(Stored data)
____________
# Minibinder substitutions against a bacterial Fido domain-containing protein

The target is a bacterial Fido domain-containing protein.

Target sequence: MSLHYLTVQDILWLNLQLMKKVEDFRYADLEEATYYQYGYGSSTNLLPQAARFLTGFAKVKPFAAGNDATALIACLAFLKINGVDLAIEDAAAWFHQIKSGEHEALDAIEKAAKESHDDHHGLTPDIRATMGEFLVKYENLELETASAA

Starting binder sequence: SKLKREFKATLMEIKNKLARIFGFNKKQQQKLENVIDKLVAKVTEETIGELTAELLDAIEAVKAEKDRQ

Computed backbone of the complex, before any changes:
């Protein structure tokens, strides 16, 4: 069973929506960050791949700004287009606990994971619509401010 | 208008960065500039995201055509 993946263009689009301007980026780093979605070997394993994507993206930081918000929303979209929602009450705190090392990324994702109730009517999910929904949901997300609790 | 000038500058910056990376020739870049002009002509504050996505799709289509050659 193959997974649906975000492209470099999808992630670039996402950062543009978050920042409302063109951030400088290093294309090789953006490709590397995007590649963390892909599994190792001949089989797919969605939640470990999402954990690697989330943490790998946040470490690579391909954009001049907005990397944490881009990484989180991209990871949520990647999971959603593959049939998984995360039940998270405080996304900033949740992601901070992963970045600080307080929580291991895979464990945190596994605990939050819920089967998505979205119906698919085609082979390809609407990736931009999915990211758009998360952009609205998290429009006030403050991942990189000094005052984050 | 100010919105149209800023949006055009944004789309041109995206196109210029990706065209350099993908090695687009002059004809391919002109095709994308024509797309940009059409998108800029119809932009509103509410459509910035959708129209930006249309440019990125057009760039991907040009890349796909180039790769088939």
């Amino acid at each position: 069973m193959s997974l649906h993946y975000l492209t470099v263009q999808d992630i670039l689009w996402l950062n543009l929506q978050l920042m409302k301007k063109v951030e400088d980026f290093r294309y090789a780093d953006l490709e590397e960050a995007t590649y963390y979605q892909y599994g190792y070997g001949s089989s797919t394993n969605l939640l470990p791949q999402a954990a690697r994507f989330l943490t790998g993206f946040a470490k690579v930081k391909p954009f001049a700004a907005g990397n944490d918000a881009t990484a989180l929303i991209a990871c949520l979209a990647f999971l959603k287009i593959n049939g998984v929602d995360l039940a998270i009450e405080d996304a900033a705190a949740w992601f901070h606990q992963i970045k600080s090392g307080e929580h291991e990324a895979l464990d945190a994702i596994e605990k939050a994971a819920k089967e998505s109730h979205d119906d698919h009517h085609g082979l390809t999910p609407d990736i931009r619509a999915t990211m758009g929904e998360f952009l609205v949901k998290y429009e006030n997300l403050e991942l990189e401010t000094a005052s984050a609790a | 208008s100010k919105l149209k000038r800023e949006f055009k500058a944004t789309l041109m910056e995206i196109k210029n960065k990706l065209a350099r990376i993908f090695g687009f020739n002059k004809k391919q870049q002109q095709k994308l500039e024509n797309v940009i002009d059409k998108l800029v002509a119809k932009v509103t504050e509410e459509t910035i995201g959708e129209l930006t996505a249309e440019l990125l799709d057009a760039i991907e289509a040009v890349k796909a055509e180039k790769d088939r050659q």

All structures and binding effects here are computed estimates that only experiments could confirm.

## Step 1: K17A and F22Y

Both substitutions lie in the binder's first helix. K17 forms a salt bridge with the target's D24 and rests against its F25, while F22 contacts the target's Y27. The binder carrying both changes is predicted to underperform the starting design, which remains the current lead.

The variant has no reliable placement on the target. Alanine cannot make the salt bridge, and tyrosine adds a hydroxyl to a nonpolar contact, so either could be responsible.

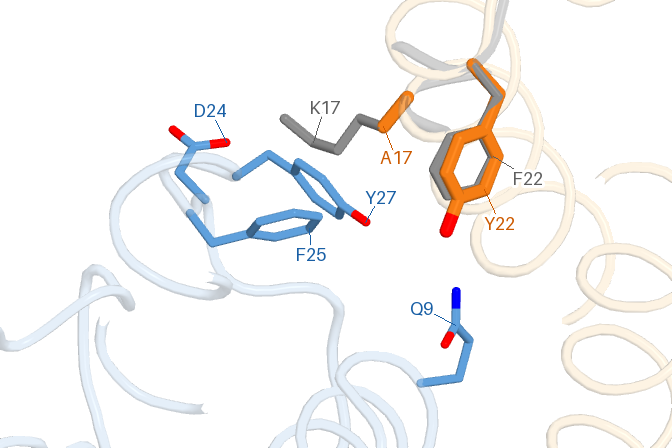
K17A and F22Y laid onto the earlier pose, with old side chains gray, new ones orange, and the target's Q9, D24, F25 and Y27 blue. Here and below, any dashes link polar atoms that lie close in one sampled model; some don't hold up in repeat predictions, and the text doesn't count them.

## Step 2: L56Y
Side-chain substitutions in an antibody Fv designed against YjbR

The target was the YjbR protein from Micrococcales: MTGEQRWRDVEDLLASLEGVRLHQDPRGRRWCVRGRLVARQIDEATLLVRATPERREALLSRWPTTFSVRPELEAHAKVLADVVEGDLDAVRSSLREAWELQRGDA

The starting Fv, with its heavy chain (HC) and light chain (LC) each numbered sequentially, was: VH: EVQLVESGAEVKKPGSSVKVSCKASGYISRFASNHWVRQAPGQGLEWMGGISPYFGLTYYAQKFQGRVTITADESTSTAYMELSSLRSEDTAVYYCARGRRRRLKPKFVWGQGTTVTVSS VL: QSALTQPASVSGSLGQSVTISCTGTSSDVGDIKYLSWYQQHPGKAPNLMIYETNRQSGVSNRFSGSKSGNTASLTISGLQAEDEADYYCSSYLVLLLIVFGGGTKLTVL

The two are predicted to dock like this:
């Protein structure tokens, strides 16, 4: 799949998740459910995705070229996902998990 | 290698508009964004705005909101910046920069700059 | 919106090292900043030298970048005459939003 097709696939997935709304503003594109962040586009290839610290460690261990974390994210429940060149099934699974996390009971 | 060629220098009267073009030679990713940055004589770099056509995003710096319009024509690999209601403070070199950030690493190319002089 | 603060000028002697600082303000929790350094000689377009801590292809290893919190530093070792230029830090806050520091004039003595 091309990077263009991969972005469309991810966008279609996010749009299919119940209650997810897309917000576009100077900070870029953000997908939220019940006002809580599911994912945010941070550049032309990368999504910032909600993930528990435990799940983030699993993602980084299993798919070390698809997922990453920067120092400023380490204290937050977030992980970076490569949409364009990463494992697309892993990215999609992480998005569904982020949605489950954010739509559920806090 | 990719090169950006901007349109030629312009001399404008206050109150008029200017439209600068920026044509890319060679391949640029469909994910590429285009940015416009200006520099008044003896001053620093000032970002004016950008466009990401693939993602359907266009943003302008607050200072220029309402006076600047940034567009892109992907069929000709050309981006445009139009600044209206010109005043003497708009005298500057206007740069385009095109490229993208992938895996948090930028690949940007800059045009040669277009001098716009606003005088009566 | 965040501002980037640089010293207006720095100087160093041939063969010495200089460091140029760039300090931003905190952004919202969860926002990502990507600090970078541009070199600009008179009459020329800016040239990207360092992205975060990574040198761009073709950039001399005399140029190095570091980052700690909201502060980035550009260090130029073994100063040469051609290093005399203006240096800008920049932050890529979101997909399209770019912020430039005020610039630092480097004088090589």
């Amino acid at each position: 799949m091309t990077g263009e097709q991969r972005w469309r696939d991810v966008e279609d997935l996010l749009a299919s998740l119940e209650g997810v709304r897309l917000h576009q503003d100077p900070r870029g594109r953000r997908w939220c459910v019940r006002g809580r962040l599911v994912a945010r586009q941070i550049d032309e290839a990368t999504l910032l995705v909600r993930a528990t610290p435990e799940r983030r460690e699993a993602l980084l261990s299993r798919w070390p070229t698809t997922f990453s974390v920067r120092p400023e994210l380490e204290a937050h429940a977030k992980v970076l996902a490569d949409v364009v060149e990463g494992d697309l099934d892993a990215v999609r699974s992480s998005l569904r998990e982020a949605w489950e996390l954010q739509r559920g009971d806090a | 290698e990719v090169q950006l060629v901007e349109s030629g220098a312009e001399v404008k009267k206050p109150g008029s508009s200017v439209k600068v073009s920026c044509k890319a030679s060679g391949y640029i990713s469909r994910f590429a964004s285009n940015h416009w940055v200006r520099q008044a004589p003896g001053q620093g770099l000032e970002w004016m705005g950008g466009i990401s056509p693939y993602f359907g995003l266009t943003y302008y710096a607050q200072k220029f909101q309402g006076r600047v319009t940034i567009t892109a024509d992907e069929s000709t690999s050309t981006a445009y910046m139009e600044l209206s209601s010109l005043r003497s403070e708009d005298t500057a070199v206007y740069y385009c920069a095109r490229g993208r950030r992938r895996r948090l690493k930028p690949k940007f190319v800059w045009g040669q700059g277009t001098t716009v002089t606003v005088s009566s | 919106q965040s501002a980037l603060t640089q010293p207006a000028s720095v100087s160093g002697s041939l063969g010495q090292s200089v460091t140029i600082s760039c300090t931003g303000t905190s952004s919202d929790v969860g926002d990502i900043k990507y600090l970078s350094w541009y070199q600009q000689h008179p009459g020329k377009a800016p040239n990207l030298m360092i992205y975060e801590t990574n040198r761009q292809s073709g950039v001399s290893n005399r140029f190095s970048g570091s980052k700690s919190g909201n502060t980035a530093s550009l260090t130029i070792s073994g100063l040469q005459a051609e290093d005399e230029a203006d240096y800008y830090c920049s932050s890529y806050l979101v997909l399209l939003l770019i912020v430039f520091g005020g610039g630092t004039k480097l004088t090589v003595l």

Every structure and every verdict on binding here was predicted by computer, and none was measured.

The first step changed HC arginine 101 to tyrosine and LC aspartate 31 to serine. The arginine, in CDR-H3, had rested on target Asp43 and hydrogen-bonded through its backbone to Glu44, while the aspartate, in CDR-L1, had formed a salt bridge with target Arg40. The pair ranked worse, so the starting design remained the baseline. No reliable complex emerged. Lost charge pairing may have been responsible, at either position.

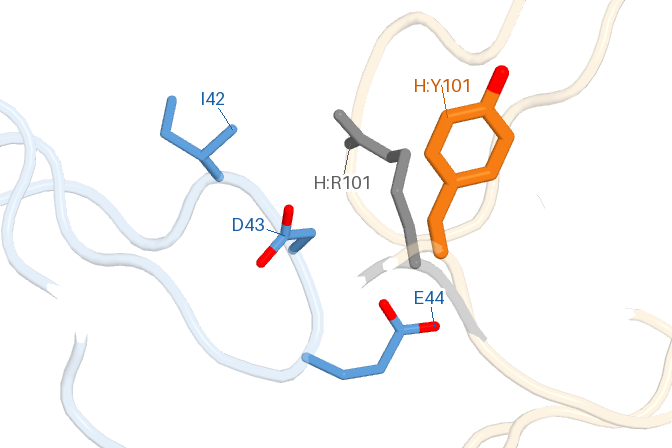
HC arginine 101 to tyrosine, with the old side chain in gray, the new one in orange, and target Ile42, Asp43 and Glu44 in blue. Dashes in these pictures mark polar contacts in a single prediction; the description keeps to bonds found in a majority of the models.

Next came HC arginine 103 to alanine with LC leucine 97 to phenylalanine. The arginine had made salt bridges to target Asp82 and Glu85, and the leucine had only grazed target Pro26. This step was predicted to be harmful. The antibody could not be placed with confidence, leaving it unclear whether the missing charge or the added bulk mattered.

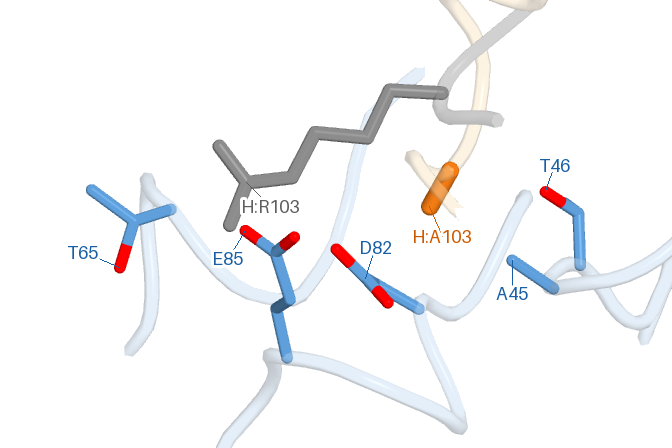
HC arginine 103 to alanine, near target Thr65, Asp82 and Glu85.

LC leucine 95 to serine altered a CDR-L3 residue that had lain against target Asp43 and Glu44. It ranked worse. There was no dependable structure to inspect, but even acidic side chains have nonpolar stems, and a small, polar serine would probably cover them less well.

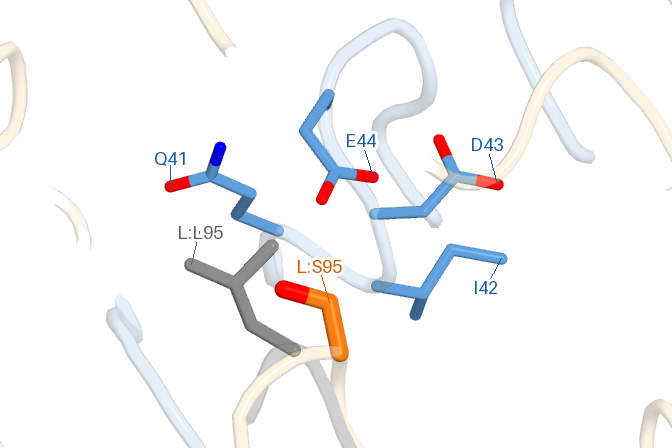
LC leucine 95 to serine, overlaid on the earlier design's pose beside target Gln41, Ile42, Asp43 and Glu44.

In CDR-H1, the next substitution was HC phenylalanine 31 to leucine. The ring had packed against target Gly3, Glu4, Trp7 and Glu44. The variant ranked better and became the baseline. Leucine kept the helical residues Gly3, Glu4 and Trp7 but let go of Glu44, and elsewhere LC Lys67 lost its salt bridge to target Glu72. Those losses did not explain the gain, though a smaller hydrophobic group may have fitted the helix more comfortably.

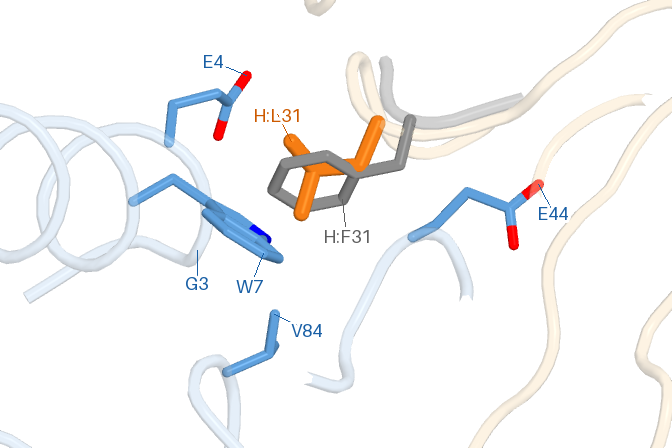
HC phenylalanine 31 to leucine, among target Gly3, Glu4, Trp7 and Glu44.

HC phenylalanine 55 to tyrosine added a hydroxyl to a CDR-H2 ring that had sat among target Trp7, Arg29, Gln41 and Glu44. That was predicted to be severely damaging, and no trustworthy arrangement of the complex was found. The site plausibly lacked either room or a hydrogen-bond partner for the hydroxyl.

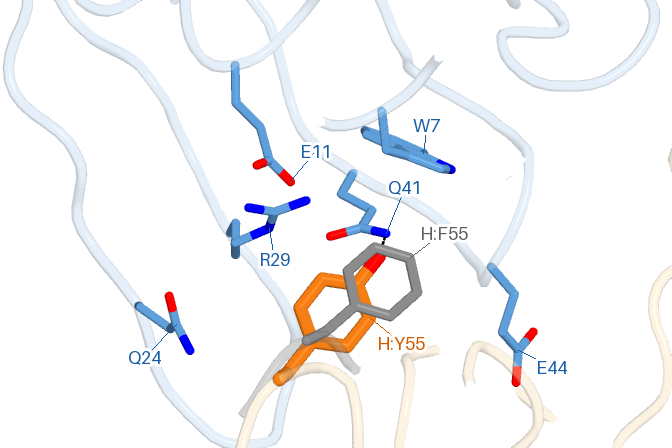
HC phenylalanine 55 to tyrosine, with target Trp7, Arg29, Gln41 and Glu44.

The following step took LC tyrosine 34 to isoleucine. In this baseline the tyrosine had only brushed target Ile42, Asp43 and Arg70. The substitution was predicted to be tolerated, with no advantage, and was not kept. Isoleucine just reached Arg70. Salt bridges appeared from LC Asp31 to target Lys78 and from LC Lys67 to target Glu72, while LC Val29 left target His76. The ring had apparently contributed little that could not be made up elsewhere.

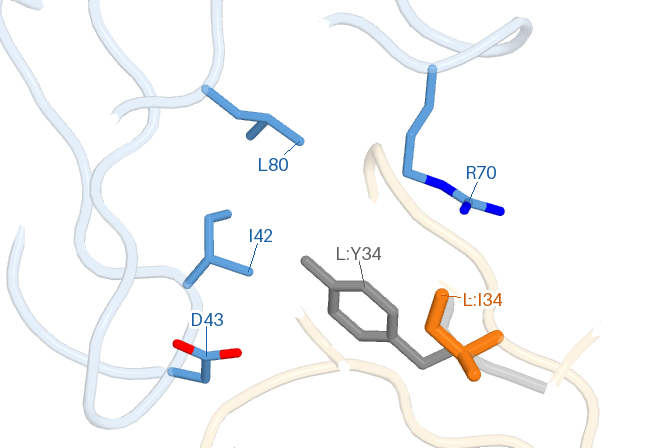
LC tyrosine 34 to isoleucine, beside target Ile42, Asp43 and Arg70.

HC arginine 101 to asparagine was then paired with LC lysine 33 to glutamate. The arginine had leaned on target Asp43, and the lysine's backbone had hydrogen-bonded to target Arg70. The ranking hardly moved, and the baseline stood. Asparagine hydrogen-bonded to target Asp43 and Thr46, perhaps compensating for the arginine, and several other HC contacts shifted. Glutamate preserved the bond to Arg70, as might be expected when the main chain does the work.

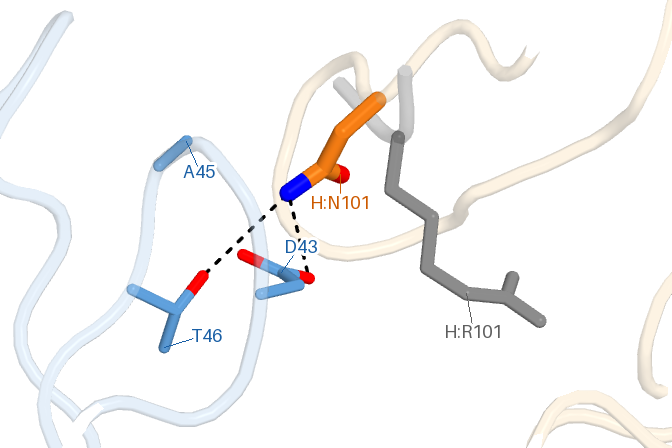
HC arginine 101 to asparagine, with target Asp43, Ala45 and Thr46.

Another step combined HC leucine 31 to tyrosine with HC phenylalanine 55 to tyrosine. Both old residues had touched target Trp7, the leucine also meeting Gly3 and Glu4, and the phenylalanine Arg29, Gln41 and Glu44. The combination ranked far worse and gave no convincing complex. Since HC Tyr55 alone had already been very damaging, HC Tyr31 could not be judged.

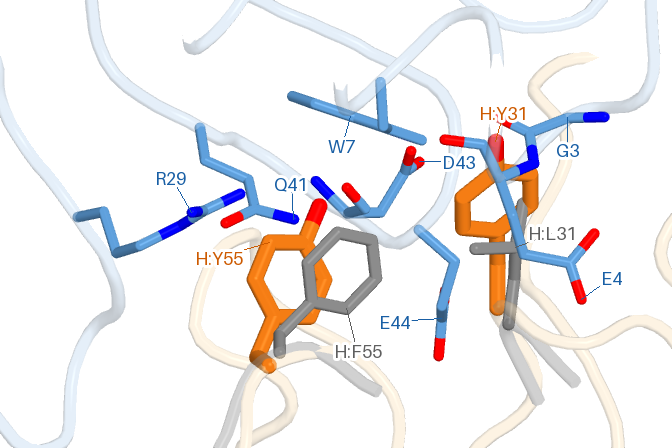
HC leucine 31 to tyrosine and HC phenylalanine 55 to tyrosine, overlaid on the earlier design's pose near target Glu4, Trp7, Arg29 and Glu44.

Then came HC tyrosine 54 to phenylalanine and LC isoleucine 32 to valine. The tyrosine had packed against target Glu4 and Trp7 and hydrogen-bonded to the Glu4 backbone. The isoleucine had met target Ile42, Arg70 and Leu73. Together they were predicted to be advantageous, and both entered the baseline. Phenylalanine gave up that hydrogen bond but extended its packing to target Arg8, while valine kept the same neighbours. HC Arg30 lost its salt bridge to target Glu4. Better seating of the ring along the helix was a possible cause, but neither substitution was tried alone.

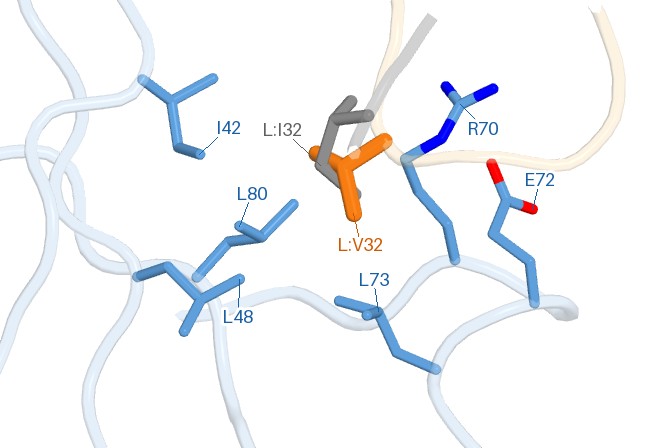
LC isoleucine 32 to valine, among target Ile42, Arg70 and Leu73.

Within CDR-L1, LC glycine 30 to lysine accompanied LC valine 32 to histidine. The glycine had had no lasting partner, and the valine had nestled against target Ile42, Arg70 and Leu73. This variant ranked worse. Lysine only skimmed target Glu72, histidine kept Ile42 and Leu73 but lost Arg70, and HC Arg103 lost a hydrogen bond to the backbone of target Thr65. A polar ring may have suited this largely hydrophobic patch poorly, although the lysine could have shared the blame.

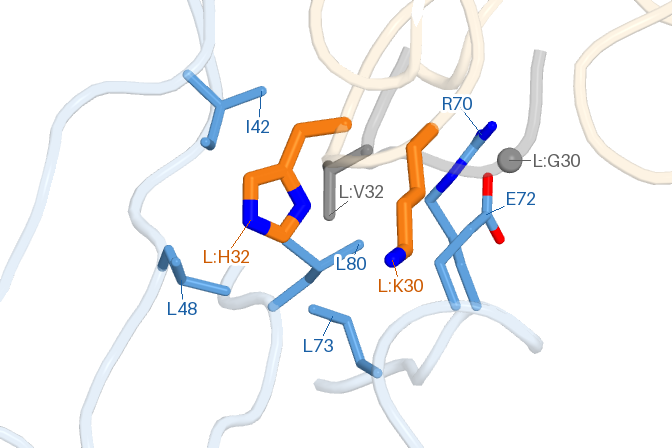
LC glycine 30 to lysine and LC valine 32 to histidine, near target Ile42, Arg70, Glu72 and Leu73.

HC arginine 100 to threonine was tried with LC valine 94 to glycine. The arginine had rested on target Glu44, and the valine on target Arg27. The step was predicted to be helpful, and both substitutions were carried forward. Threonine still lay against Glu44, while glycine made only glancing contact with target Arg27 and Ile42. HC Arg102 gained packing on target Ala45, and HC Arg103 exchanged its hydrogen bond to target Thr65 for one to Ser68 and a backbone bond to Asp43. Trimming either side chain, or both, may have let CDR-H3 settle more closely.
____________
Task statement: Out of the data above, transcribe exactly and only the lines starting with the line that has "## Step 2: L56Y" and going on through the line that has "The target was", both included.

Written reply:
## Step 2: L56Y
Side-chain substitutions in an antibody Fv designed against YjbR

The target was the YjbR protein from Micrococcales: MTGEQRWRDVEDLLASLEGVRLHQDPRGRRWCVRGRLVARQIDEATLLVRATPERREALLSRWPTTFSVRPELEAHAKVLADVVEGDLDAVRSSLREAWELQRGDA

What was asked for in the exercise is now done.